Further, it goes without saying that the means for bringing the positive temperature coefficient thermistor P and the varistor V into a close thermal relationship are not limited to those described in the embodiments.

<Effects of the Invention> As is clear from the above explanation, the power supply protection device according to the present invention has a positive characteristic thermistor, a negative characteristic thermistor, and a varistor that are housed in one case and are integrated. When the inventive device is incorporated into a power supply circuit, the area occupied by the printed circuit board is reduced, and the installation work can be performed more easily than in the conventional case where individual parts are attached.

Further, in the device of the present invention, since the positive temperature coefficient thermistor and varistor and the negative coefficient thermistor are configured in a thermally sparse relationship, the heat generated from the negative coefficient thermistor during normal operation causes the temperature of the positive coefficient thermistor to rise. As a result of the increase in the low resistance value, the inconvenience that the current flowing in the power supply circuit is suppressed even though no overcurrent is flowing does not occur.

Furthermore, in the device of the present invention, since the positive temperature coefficient thermistor and the varistor are configured in a close thermal relationship,
When a surge voltage is input for a long time and the varistor overheats, the temperature of the positive temperature coefficient thermistor also rises quickly, its low resistance value increases, and the circuit current is kept low, preventing thermal breakdown of the varistor. It can also be prevented.

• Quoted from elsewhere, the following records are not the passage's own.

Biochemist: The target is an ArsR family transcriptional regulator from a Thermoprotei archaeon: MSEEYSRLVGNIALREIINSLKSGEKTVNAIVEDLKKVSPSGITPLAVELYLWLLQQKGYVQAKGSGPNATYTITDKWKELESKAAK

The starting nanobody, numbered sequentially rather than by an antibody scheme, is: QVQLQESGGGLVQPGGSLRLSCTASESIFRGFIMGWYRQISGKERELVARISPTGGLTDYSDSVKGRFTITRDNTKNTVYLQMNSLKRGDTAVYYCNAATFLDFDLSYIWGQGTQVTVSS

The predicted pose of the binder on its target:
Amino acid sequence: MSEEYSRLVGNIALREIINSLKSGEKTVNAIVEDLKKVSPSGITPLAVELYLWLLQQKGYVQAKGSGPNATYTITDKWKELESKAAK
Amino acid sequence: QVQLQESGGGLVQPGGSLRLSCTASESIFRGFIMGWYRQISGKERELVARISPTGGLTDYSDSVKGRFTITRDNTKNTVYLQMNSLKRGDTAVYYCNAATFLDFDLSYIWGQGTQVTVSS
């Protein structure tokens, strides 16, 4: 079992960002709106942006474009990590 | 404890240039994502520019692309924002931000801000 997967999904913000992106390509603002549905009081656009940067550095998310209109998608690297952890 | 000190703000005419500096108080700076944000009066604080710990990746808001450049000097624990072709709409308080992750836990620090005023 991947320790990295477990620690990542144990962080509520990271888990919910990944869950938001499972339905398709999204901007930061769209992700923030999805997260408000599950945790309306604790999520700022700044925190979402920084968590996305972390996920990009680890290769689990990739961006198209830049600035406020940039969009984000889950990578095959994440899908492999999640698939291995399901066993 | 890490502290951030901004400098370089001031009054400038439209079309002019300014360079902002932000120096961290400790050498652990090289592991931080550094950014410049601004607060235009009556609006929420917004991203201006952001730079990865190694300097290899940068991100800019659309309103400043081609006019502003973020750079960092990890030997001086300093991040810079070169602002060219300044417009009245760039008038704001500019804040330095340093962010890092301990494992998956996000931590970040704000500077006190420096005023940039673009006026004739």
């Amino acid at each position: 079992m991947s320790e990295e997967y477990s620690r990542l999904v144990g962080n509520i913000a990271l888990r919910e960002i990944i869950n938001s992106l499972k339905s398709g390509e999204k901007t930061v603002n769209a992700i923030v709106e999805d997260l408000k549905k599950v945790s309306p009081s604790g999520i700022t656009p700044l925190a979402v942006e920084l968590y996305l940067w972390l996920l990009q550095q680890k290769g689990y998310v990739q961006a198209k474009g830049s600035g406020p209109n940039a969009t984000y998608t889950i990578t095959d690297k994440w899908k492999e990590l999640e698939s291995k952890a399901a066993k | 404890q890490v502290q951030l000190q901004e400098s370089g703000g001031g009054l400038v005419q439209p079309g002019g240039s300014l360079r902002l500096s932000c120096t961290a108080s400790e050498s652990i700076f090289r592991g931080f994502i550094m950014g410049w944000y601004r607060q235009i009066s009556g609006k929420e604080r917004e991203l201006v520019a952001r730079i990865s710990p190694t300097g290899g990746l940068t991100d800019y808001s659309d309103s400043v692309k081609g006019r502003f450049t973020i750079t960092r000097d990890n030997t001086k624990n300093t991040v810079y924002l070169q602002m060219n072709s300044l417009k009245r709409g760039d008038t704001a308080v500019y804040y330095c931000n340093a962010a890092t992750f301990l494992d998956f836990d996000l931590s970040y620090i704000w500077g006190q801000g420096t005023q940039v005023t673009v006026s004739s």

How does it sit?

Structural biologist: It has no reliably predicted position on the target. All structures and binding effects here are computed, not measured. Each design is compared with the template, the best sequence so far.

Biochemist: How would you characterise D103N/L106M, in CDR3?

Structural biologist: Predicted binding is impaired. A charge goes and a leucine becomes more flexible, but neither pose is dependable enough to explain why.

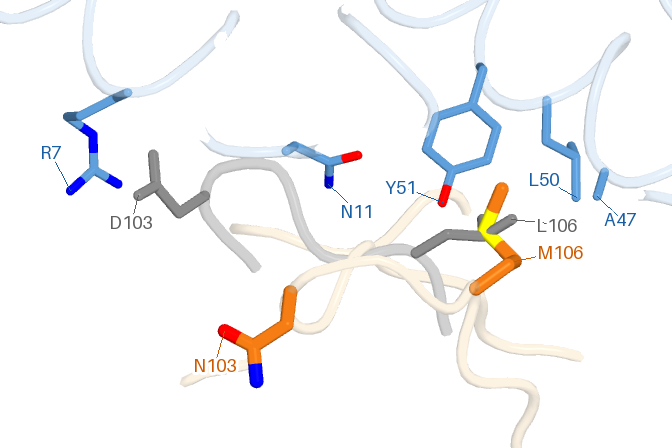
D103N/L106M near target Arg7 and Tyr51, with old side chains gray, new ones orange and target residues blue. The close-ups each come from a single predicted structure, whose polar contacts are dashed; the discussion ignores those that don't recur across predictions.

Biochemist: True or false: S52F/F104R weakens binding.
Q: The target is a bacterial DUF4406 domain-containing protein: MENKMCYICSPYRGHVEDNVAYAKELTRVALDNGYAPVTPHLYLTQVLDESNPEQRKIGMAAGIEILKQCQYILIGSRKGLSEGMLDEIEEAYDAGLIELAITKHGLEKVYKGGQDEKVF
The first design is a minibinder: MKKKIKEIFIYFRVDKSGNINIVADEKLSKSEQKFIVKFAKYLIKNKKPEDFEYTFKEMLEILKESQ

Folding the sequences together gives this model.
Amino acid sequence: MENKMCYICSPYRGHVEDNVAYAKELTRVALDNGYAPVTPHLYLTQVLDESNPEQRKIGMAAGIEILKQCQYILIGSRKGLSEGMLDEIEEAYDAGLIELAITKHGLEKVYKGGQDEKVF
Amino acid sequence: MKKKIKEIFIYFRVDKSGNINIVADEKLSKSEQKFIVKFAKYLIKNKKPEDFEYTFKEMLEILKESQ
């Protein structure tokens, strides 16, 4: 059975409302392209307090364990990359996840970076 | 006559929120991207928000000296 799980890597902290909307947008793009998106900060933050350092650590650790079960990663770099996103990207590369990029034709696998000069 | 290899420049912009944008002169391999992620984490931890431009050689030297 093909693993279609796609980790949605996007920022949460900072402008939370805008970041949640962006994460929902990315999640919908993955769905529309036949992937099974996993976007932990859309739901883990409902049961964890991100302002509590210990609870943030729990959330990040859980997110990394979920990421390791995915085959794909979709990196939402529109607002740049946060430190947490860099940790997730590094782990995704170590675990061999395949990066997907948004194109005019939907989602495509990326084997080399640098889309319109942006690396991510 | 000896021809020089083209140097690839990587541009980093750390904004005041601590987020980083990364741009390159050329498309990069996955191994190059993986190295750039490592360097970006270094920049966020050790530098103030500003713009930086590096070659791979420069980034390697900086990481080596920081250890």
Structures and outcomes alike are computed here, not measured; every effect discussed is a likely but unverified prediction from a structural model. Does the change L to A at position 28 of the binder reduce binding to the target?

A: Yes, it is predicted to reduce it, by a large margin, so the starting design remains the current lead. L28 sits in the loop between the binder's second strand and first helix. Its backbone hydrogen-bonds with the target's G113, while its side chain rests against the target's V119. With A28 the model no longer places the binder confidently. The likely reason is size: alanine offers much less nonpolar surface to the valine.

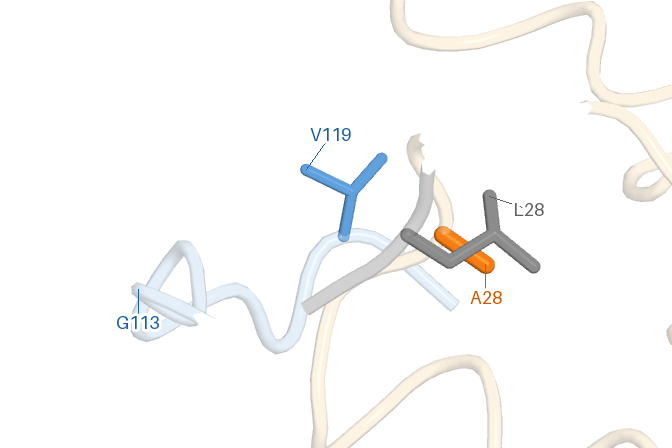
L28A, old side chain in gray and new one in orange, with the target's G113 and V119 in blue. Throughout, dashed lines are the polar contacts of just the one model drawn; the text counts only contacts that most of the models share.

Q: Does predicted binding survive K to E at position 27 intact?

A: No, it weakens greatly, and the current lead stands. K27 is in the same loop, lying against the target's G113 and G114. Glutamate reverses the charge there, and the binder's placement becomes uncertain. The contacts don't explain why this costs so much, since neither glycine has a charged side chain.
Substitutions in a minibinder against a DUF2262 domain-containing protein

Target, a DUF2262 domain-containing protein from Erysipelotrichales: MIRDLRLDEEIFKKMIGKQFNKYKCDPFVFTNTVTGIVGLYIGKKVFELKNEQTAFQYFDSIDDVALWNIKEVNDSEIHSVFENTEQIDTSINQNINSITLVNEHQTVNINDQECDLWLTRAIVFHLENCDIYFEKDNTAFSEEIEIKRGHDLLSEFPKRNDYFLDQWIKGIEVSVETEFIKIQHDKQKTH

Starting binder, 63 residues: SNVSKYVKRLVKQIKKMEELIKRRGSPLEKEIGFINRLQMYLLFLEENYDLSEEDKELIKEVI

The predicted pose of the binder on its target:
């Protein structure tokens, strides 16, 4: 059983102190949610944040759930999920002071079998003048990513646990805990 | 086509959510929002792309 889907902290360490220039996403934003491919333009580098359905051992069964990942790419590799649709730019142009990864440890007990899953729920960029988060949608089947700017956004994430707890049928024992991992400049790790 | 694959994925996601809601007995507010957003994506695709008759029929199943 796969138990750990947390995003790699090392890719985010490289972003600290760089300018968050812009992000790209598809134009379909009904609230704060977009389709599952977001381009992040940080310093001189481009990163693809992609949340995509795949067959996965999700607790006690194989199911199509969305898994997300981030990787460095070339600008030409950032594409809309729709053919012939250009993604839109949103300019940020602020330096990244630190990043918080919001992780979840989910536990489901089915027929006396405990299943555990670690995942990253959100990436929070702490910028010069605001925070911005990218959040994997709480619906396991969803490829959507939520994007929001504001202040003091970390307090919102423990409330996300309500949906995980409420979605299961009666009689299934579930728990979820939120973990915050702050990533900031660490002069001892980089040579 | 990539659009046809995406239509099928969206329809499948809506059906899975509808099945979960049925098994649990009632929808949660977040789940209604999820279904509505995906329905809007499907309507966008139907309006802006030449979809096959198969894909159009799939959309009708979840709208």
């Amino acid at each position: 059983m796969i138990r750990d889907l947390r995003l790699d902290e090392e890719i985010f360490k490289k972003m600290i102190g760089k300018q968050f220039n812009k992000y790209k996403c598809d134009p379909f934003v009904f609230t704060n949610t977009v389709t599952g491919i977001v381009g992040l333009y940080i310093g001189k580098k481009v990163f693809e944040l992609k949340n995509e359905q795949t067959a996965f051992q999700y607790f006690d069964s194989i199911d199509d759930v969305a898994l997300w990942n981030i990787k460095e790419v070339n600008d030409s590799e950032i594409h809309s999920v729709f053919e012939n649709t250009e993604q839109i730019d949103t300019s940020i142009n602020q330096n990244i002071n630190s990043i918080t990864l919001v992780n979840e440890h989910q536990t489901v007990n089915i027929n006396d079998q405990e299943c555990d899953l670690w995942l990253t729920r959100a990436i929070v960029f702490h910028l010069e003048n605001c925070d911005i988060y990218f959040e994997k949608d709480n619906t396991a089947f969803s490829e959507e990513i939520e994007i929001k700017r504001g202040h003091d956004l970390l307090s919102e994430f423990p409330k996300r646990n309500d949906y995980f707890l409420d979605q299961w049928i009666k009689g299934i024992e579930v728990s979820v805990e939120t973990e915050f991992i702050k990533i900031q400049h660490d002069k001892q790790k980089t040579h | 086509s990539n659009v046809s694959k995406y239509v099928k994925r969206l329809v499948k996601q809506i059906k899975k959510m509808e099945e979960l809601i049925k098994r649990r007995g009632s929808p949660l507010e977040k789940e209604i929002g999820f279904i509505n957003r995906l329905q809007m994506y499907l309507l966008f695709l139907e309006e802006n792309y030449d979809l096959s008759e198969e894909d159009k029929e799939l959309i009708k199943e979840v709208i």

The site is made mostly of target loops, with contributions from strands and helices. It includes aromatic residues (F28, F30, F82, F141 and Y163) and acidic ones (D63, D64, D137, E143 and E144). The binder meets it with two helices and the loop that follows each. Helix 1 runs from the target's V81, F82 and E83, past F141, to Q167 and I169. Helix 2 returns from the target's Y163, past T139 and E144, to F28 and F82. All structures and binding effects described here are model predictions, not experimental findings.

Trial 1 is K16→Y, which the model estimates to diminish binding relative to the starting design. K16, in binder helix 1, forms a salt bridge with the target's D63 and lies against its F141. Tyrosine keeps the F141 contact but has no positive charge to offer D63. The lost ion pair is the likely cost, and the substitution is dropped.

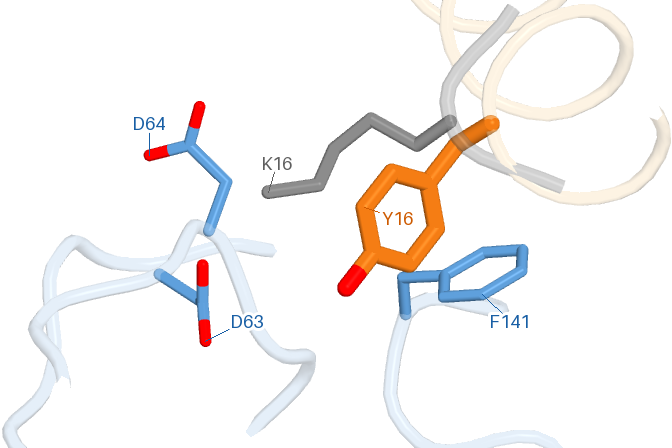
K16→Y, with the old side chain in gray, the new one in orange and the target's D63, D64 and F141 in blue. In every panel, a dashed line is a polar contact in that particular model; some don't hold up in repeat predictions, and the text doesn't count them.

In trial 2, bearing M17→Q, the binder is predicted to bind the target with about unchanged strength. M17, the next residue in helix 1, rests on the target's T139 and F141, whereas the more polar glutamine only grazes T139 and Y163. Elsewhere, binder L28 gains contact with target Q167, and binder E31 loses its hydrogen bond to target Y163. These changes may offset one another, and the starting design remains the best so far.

[Brief explanation of drawings]

FIG. 1 is a circuit diagram of a power supply device using an embodiment of the present invention, FIG. 2 is a schematic diagram of the configuration of a power protection device according to the embodiment shown in FIG. 4 is an exploded perspective view, FIG. 4 is an external perspective view of the above embodiment, FIG. 5 is a conventional overcurrent protection circuit using a positive characteristic thermistor P, and FIG. 6 is a negative characteristic thermistor N.
FIG. 7 shows a conventional pulse high voltage protection circuit using a varistor V. P...Positive characteristic thermistor, N...Negative characteristic thermistor, V...Varistor, 10...Power protection device,
11...Common terminal, 12...Slit, 13-1
5...terminal, 16...insulation case.

Claims (1)

[Claims] 1 A positive characteristic thermistor, a negative characteristic thermistor, and a varistor are housed in one case, and one terminal of each of the positive characteristic thermistor, negative characteristic thermistor, and varistor is connected within the case, and the negative The other terminal of the characteristic thermistor is led out of the case so that it is connected to one end of the load circuit, the other terminal of the positive characteristic thermistor is connected to the power supply, and the other terminal of the varistor is connected to the other end of the load circuit and the power supply. The positive thermistor and the varistor are in a close thermal relationship, and the positive thermistor and the varistor are in a sparse thermal relationship with the negative thermistor. Power protection device.